In the data that follows, how many lines contain the word "partners"? Give only that number.

**DATA TO USE**
%%

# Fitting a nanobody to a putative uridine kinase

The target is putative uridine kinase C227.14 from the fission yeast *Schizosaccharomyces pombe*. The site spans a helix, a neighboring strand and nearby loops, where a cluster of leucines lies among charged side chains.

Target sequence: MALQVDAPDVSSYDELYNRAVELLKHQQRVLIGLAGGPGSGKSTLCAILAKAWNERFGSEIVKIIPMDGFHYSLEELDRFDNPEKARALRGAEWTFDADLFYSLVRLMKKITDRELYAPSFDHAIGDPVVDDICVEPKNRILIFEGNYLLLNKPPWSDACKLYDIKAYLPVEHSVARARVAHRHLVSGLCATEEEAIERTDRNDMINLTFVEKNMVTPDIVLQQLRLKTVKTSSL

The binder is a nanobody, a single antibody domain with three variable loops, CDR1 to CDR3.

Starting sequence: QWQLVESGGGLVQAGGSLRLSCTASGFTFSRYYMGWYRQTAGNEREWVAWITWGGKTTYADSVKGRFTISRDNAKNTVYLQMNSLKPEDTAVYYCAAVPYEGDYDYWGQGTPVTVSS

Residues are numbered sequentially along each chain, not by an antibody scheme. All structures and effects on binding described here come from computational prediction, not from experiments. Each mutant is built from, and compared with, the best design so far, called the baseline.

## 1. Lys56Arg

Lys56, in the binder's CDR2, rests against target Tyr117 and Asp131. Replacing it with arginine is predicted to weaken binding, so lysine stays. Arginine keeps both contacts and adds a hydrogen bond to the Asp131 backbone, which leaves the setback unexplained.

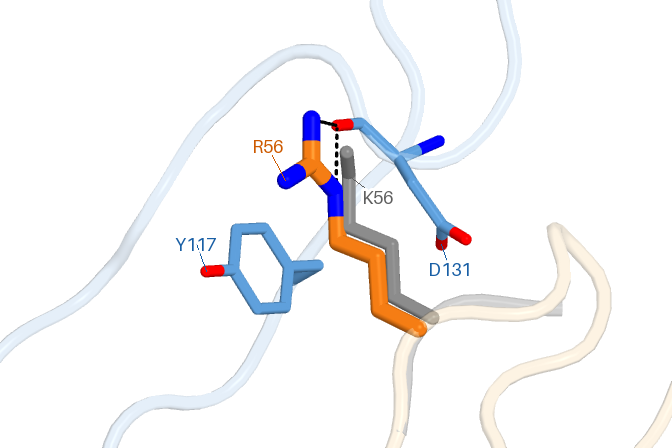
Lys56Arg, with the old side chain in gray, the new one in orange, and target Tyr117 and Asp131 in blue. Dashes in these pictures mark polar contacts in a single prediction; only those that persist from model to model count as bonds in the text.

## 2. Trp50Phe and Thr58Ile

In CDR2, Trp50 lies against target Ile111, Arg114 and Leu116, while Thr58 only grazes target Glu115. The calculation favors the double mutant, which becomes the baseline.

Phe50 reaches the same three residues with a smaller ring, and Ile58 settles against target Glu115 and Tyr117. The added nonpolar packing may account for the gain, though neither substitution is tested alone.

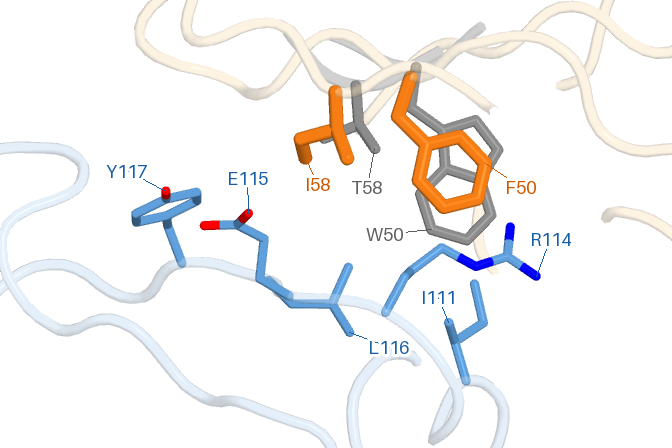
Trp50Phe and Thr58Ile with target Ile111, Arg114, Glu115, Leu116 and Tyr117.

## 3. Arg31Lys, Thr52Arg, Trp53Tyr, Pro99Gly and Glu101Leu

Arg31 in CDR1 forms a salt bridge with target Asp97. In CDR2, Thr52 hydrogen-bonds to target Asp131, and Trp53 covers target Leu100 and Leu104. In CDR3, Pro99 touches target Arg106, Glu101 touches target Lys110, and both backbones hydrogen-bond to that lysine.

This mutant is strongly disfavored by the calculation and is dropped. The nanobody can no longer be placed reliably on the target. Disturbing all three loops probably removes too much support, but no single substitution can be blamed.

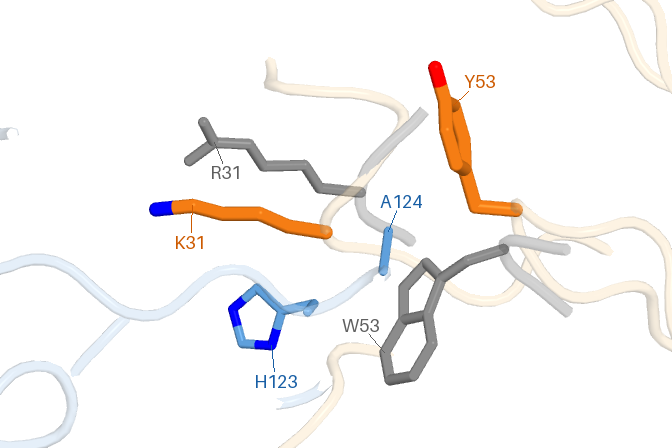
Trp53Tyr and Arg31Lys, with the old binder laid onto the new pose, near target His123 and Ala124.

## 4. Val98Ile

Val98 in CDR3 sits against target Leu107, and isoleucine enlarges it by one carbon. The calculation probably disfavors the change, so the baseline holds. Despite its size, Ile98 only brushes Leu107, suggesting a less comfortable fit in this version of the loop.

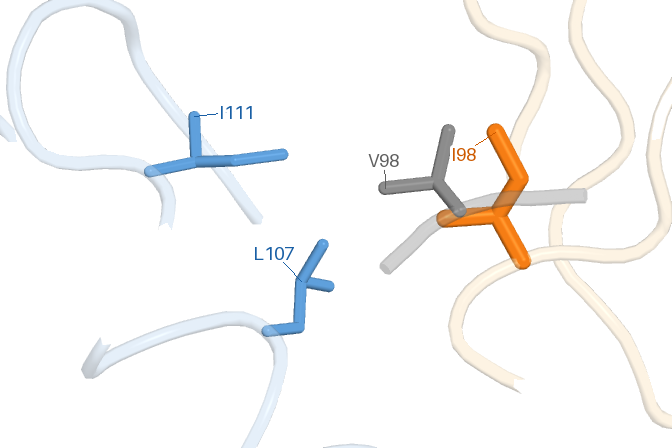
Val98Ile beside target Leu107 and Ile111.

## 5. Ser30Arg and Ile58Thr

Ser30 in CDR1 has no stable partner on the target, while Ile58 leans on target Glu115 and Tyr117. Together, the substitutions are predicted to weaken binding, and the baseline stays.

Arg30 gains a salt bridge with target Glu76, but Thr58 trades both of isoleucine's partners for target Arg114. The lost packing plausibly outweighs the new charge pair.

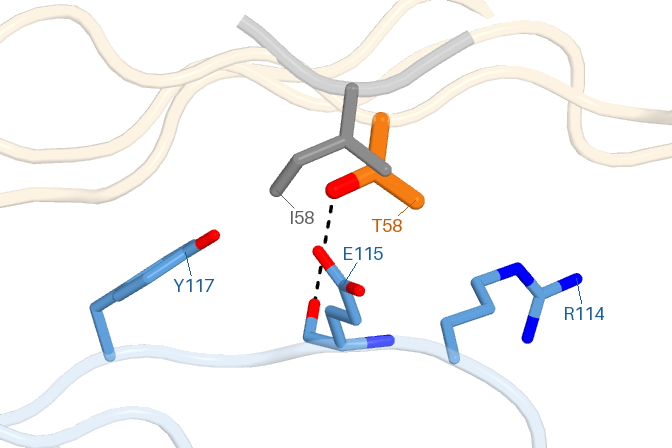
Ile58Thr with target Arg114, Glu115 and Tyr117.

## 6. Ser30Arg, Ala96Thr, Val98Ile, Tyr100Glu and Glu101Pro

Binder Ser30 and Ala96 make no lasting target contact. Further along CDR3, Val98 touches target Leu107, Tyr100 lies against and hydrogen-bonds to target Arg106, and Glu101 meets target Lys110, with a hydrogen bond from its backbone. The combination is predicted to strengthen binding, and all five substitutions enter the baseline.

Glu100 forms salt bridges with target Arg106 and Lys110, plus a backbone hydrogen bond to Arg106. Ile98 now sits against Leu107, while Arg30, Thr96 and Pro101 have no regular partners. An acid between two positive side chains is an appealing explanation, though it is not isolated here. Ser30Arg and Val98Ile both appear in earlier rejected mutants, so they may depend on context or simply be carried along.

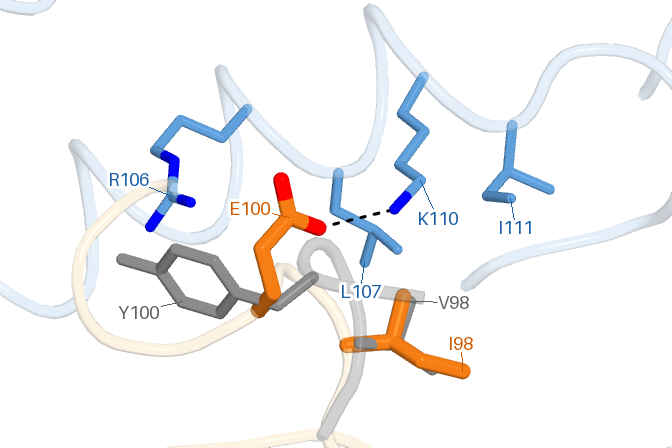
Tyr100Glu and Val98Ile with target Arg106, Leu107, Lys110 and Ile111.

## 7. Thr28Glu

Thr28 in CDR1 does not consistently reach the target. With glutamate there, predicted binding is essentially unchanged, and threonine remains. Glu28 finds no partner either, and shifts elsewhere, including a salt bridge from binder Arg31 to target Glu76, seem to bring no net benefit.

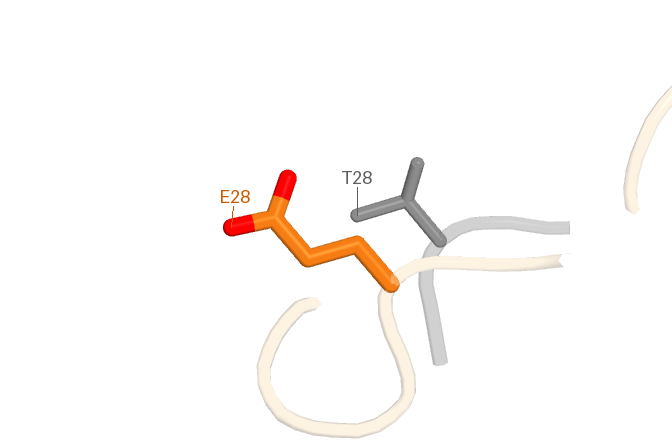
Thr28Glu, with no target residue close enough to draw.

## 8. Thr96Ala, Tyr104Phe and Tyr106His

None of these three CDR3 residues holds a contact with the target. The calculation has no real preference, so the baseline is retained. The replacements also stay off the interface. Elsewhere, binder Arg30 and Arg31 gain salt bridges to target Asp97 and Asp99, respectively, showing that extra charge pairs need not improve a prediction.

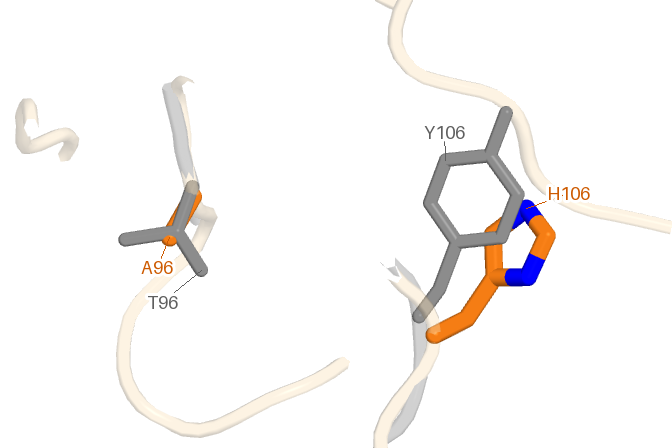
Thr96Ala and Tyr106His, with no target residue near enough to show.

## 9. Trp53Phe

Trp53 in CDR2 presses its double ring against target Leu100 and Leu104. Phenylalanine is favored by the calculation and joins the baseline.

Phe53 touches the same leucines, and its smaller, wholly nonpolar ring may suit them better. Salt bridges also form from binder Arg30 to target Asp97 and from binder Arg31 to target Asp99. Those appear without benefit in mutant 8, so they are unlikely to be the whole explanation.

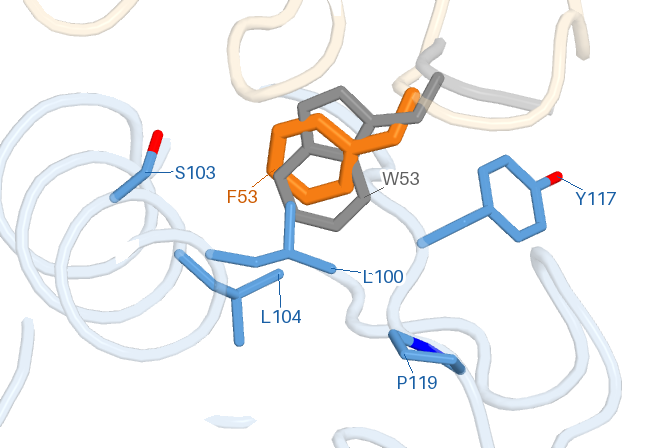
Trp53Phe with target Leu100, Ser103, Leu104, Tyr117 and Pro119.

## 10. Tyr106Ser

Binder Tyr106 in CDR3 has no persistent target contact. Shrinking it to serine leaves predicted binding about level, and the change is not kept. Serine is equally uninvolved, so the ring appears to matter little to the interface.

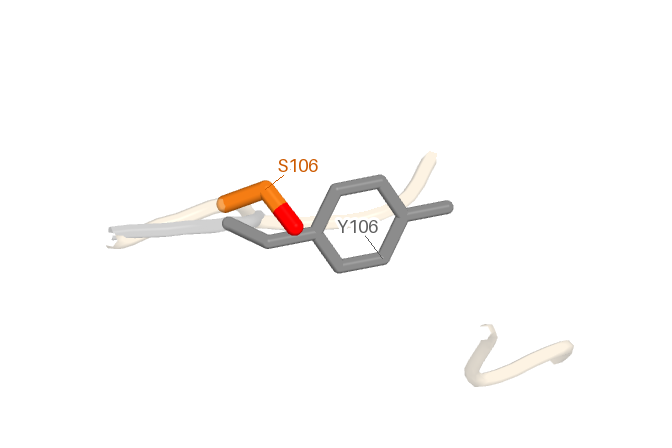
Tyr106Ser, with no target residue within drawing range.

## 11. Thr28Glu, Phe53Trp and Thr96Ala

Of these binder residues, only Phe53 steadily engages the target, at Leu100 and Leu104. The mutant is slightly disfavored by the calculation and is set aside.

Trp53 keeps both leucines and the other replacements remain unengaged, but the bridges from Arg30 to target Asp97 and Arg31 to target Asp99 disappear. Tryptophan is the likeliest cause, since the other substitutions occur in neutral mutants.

%%

**RESULT BELOW**
2